CHAPTER 3

 


.3.

Twice a week, I had dinner with my parents. The old O’Neill house was a Craftsman-style fortress of books and quiet, hidden where the humidity of the valley started to pick up the scent of mountain ginger. My mother, Diana, met me at the door, eyes wide with the kind of worry that only a woman who paints the sea can have for a son who keeps jumping into it. She’d seen the paper. Her Ray was a hero. I managed to dodge her questions with a kiss on the cheek and a promise that I was still in one piece, but the real gauntlet was waiting in the study.

If bookish were a person, it would be my father. Professor David O’Neill sat behind a desk that was more paper than wood, the air around him smelling of old vellum and dust.

“What your mother told me, is it true?” he asked, spectacles half-way down his nose.

“Yes.”

He sighed, a long, weary sound that seemed to lament the state of the modern world. “Honestly, Horatio. Why?”

“What do you mean, why? The fellow was drowning!”

My father blinked. He looked at me as if I’d suddenly started speaking a dead dialect he hadn't mastered. “What on earth are you talking about?”
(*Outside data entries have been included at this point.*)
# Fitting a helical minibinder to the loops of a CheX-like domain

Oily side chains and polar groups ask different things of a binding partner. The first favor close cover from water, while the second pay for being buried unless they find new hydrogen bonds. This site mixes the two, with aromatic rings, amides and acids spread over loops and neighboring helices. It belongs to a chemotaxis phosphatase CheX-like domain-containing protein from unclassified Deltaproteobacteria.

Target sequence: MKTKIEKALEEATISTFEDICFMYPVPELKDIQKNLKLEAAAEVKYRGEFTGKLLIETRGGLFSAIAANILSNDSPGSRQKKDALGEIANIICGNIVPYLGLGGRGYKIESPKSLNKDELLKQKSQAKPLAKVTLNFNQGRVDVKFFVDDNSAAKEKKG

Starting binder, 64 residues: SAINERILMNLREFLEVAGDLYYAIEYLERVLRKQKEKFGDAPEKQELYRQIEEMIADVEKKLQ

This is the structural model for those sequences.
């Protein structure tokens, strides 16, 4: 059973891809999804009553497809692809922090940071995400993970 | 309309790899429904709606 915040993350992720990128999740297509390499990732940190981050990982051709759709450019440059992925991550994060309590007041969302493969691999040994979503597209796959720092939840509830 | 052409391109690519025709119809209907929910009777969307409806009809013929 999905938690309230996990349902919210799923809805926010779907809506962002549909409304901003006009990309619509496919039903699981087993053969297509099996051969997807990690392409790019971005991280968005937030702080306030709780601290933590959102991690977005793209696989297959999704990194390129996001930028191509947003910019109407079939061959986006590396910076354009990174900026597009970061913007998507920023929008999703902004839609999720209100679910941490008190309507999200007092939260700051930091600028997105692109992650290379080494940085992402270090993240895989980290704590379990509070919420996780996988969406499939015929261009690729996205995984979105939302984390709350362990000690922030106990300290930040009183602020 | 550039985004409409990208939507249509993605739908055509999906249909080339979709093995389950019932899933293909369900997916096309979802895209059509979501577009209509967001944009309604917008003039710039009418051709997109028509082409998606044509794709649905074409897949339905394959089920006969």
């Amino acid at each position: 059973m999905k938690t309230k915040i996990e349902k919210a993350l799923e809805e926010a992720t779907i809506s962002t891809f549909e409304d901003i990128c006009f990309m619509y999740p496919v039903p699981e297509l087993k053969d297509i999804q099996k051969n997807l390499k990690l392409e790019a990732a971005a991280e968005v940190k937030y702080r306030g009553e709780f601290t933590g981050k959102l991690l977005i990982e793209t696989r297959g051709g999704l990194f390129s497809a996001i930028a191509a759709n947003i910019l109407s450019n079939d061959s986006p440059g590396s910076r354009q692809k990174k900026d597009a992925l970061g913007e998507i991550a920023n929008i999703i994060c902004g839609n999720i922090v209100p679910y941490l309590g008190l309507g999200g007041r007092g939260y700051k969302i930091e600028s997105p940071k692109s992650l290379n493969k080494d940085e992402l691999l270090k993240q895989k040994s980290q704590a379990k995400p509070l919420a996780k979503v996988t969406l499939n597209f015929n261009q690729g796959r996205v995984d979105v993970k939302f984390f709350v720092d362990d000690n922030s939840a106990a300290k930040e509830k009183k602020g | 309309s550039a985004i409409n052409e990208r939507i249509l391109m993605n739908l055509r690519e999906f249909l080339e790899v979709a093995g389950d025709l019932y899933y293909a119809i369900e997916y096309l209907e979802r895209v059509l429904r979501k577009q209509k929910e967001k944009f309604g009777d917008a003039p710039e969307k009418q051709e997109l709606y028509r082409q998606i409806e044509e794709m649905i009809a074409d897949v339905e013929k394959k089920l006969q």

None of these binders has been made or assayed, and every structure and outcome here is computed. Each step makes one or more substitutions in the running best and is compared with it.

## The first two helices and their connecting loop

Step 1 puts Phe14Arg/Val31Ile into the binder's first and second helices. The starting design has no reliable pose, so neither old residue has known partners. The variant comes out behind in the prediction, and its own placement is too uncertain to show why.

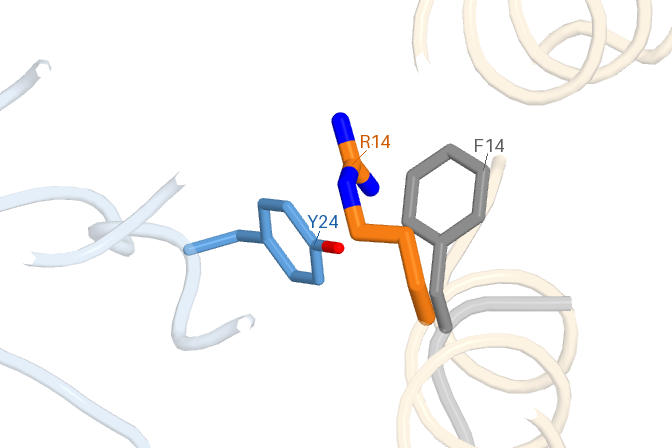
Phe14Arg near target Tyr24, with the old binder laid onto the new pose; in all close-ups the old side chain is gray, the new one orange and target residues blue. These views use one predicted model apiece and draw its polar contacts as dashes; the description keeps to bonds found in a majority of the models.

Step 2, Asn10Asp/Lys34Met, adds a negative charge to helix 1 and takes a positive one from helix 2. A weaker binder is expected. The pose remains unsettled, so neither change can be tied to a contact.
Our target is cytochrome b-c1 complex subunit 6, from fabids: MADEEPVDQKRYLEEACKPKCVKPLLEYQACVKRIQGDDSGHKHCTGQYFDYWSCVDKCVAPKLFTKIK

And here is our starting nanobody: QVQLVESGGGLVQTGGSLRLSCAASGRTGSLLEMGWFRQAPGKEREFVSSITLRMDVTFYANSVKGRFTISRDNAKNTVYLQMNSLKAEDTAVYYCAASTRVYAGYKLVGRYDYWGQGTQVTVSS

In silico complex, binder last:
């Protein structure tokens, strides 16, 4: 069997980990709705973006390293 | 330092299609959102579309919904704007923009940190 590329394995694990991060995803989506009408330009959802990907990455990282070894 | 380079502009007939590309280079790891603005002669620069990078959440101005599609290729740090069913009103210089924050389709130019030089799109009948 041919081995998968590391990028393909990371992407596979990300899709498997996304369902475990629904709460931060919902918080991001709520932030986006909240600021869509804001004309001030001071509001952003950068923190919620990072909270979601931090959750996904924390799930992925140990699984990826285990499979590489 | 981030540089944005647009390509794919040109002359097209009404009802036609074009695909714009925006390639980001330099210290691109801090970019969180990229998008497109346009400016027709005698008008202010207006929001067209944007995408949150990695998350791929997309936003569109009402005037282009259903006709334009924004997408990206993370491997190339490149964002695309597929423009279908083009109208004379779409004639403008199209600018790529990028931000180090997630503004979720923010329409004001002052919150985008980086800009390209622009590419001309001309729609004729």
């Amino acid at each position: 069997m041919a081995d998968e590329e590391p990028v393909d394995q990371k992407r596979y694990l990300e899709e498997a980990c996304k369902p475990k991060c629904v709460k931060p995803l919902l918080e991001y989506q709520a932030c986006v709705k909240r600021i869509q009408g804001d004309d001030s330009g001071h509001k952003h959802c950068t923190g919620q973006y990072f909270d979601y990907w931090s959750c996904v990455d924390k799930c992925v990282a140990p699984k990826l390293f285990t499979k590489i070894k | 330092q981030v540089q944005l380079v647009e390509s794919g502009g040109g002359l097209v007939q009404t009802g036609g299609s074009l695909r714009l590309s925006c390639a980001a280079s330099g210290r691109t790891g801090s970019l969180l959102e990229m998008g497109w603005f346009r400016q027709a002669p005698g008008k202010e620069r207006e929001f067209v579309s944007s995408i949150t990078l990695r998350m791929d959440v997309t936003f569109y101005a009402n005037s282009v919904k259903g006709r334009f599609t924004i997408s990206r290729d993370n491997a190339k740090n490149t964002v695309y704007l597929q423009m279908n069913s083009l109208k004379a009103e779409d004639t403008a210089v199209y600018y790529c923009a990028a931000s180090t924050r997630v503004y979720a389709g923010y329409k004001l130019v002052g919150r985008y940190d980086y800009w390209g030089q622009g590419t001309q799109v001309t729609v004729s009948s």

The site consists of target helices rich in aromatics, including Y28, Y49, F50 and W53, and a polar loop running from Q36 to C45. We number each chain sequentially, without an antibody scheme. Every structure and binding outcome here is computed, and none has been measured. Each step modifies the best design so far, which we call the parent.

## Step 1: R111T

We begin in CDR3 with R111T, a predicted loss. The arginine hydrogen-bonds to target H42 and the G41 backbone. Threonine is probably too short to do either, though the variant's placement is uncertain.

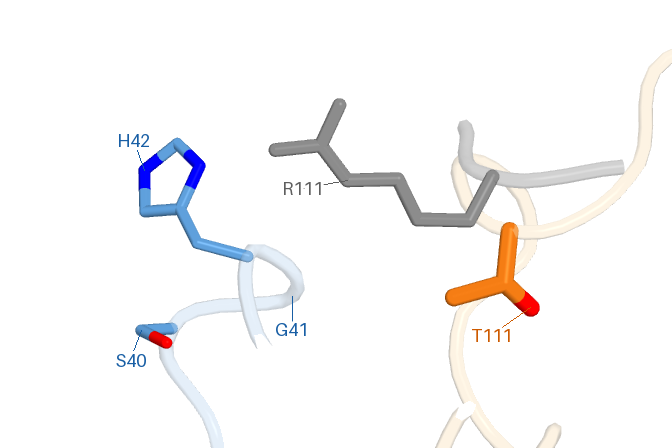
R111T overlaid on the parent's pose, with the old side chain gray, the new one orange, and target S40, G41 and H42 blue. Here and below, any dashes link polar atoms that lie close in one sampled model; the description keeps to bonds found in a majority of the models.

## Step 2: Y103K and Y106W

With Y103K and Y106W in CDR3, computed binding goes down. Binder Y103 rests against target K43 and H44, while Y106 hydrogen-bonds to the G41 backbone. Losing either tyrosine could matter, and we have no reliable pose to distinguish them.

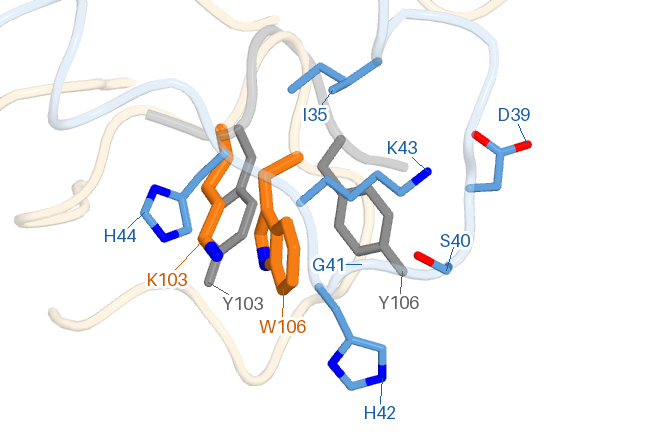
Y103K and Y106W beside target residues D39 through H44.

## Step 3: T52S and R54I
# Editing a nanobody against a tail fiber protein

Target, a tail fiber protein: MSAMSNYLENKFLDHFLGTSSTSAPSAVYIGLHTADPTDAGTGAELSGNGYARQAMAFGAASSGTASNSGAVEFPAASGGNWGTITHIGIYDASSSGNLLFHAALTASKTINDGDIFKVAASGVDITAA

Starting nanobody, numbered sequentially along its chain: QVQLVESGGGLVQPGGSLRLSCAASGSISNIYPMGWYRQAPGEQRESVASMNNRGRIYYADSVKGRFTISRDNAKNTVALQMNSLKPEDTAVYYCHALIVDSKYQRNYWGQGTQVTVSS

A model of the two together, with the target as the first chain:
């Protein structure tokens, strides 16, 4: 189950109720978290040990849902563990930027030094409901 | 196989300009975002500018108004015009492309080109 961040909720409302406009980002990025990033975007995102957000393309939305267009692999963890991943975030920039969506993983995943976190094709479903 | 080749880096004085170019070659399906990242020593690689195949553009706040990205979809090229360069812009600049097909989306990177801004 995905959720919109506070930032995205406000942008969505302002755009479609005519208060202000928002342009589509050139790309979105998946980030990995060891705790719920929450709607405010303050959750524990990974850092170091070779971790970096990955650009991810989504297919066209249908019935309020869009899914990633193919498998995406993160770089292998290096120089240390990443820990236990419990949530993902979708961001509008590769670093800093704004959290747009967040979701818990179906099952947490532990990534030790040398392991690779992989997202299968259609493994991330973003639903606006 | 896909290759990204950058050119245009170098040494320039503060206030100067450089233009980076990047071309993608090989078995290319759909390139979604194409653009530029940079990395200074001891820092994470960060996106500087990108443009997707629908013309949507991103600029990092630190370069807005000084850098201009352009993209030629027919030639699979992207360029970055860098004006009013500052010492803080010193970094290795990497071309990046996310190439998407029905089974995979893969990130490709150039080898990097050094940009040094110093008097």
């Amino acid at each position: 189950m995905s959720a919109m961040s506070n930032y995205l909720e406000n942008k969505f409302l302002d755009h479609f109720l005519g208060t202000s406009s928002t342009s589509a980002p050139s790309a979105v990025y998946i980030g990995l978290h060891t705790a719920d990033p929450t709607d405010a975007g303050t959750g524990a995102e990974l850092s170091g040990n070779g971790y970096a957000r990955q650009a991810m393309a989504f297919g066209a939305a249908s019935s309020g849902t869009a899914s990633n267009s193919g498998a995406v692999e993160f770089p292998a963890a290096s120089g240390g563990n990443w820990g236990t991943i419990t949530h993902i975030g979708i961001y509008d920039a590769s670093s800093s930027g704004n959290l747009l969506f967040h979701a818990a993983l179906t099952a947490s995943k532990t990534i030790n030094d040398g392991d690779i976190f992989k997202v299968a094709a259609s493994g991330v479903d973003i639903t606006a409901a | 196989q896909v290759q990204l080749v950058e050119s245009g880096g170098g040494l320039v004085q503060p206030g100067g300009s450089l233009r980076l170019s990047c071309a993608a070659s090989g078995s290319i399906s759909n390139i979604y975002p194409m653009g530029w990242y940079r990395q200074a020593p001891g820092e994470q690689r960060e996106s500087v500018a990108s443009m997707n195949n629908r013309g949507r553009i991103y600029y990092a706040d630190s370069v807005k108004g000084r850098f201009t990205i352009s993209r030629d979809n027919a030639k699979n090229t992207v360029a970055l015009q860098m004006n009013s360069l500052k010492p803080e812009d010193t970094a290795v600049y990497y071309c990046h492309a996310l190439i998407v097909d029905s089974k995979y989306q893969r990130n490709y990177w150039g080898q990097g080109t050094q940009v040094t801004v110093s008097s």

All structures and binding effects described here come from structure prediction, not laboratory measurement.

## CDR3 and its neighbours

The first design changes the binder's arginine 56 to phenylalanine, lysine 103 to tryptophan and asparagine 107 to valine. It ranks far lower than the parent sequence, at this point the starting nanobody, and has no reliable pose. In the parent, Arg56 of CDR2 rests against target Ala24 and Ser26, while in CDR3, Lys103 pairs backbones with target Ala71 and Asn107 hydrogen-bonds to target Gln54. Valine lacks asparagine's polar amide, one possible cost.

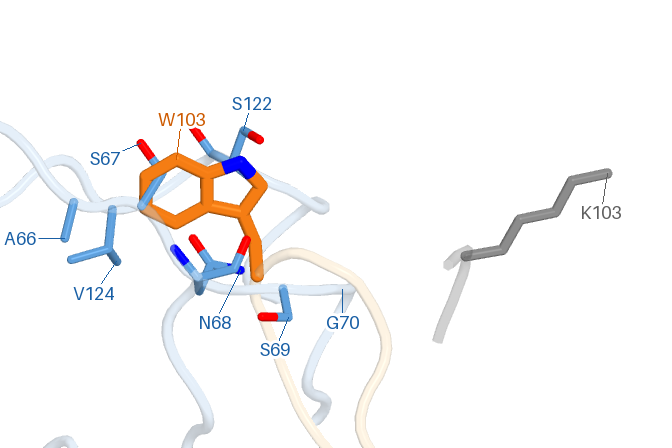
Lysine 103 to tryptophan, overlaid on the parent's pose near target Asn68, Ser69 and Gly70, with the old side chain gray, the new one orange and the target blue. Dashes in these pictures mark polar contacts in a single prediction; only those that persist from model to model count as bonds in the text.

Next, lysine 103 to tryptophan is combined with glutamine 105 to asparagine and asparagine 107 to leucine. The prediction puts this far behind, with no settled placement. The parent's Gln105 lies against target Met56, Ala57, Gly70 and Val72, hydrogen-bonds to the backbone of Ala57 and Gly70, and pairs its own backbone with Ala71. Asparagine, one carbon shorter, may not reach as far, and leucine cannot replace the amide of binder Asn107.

“What are you talking about, father?”

“Isn’t it obvious?”

“I’m afraid it isn’t.”

He exhaled, as if my lack of discernment were a continued cause of unnecessary mental and physical effort. He didn't mention the rescue, the millionaire, or the fact that I’d spent my 3 AM wrestling with the tide. He just tapped a finger on a stack of journals.

“Your mother tells me you’re writing a—" He paused, the word seemingly catching in his throat like a hairball. “Something akin to what that Biggers fellow writes.”

I felt the familiar itch of frustration. To him, Earl Derr Biggers and his Charlie Chan mysteries were a plague on the literary landscape, a cheapening of the Hawaiian islands into a backdrop for blood and clues. He’d never read a word of them, of course. Men like my father didn't need to read a book to know it was beneath them.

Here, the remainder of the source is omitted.